Boncer watched her, panting, his eyes desperate, red-rimmed. His thin voice was calling out the usual things—but as Yolanda pulled down the traps with a clunking, heavy noise, his voice stopped in his dried mouth. In the iron sound of her traps she knew Boncer heard her new knowledge: she was strong, and he was weak.
She felt the weight of the traps, and all of that—slut slagheap fat-arsed ugly dog bitch—was finished. The sound of the traps in her hand was the sound of a battle won, an exhausted peace falling. She held in each hand a drooping bouquet of rusting steel, strode with a heavy step down the rickety ramp. She stepped near to him and twirled her handful, and Boncer flinched at the wide swing of her arm, he had to duck back his head to avoid the bestowal of her pity, the swoop of its rusted chain.
She walked away.
Boncer followed her, not even trying to pick up the leash, as she carried the traps back through
the yards, across the combed grassy paddock, up the pink scoured gravel to the veranda. She heard doors open, and girls and Teddy and Nancy stepped out of the doors to see her swing the traps in a dark iron arc in the air, crashing them onto the wooden boards.
Boncer saw the others watching, hurried to catch up, to take hold of the leash and stand over her, to posture and sneer, fondling his stick.
But only Boncer heard her murmured voice.

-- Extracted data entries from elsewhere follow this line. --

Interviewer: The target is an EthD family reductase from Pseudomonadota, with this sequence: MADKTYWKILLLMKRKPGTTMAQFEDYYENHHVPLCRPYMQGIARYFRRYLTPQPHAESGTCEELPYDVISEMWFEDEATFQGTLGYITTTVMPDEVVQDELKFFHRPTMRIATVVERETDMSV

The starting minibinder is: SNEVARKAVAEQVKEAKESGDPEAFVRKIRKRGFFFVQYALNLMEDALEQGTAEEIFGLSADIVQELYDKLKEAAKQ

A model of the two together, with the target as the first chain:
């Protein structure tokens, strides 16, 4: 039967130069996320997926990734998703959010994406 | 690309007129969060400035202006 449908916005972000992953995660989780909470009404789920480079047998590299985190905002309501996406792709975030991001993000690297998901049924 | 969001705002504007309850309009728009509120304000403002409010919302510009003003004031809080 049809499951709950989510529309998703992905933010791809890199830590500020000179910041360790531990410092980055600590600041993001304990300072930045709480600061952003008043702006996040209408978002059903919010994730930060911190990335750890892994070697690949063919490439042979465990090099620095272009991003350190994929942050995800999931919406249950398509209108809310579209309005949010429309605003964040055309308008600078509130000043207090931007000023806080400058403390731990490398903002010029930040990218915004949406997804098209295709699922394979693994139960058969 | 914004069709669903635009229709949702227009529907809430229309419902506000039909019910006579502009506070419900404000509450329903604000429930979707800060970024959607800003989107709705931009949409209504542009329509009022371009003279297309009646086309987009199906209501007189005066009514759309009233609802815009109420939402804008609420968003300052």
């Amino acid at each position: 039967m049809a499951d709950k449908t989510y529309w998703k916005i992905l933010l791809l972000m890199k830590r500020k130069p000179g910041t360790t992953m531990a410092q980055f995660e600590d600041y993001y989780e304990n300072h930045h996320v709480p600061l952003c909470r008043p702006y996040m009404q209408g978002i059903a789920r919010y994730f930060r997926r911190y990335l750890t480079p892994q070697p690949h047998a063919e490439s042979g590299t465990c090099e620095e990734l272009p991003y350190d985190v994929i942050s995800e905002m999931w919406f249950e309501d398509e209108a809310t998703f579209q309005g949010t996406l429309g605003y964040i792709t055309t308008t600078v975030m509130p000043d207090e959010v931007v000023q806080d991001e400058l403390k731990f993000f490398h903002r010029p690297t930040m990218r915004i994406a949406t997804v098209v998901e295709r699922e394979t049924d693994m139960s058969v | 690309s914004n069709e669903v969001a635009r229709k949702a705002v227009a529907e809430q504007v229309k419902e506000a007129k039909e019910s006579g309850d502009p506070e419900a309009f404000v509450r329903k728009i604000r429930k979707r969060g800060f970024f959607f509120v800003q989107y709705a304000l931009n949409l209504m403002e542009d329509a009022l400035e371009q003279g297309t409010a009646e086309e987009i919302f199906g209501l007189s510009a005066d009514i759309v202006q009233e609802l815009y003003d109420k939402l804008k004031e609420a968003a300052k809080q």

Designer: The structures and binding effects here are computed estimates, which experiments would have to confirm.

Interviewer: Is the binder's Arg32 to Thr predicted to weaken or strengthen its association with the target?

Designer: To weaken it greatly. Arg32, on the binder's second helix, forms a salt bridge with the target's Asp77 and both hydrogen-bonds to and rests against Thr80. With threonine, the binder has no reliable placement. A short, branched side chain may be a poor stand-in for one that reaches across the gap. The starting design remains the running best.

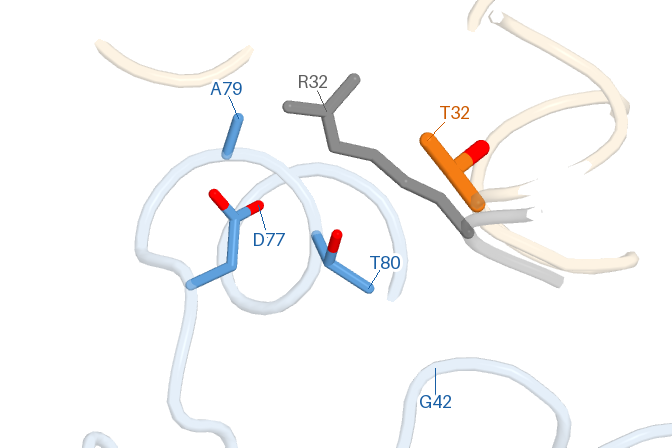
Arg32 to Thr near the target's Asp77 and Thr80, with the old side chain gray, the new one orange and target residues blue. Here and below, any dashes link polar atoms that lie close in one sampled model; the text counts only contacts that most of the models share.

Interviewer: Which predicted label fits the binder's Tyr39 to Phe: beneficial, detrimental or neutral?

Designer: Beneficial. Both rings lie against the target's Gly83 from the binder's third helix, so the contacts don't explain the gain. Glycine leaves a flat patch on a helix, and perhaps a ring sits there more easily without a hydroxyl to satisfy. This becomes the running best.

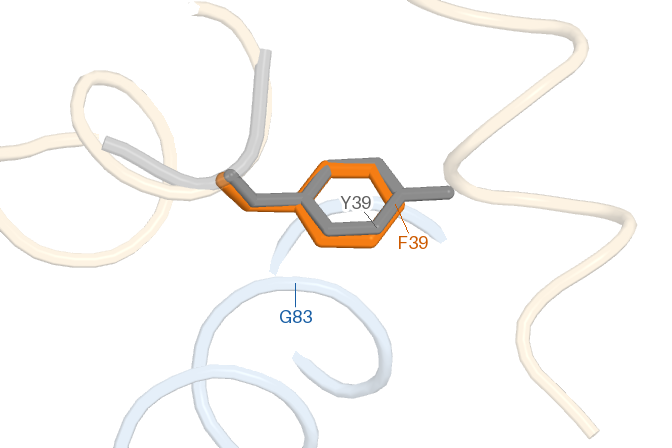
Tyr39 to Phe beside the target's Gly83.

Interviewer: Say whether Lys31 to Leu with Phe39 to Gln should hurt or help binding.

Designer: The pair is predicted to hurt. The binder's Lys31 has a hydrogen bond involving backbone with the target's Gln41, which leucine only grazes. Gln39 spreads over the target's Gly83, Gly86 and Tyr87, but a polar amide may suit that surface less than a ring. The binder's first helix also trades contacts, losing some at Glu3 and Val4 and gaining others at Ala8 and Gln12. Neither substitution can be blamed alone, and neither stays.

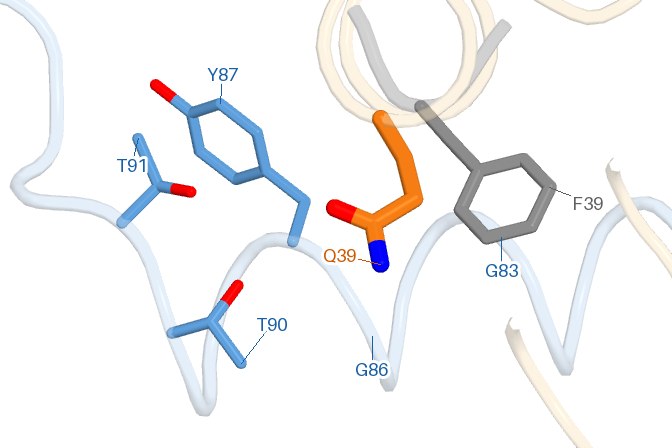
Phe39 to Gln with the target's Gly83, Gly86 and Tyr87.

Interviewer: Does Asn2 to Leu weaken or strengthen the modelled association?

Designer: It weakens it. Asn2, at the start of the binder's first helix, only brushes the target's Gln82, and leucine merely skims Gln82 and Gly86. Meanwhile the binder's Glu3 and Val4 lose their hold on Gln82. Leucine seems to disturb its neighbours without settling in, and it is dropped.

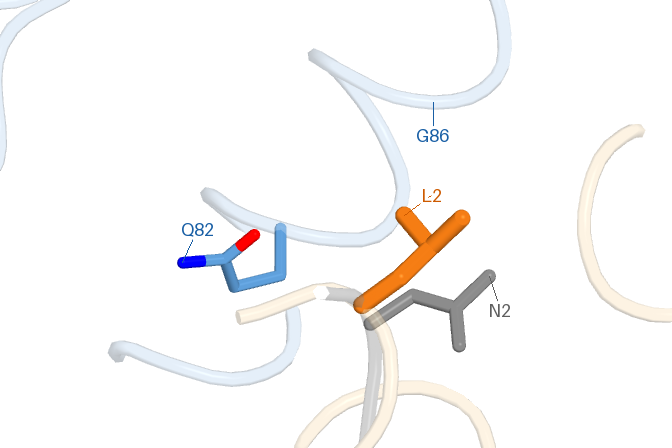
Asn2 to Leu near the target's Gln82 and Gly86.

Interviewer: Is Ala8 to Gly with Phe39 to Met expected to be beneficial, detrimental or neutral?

‘That’s enough,’ said to him softly. ‘Fuck off now.’ She picked up the traps and slung them over her shoulder, and carried them into the sick bay where Verla lay.
VERLA LIES with her eyes closed against the light, the cicadas from outside crawling in through her ears and nose and mouth, filling her veins and nerves with shimmering fever. It’s this that wakes her from her muddy dreams: the cicadas’ sparkling threads of pain moving through her body. In the moments she is dredged up from the bottom of her dreams there is not a part of her that doesn’t hurt: hips, finger bones, each vertebra in her neck. Her chest is shrunken, thick with cobwebbed veils.
Despite Nancy’s attentions, Teddy’s too, she feels she will die. Because of them, perhaps. Throughout her sickness she has felt the two of them, their hands, lifting and prodding at her. Their curious, experimental voices. They crouch over the ants’ nest of her, poking with a stick, heads together, their breath close and loud. Perhaps they are trying to kill her, and then they leave her to die, and then they come back and rattle little jars and wonder, do more things to hurt her, say mysterious things (shit really hit the fan, what’s emetic, for fuck’s sake don’t drop that) over her sinking, failing body, over her vomiting into a dish, over her soft high crying like a sick baby. There is one of Teddy’s wide brown hands grasping the back of her head, gripping her jaw with his thick tobacco-stinking fingers, forcing little nubs of something into her throat, and Nancy hissing no the other way how many what’s antipyretic how do you and sloshing water and making her swallow, each time gasping so as not to drown.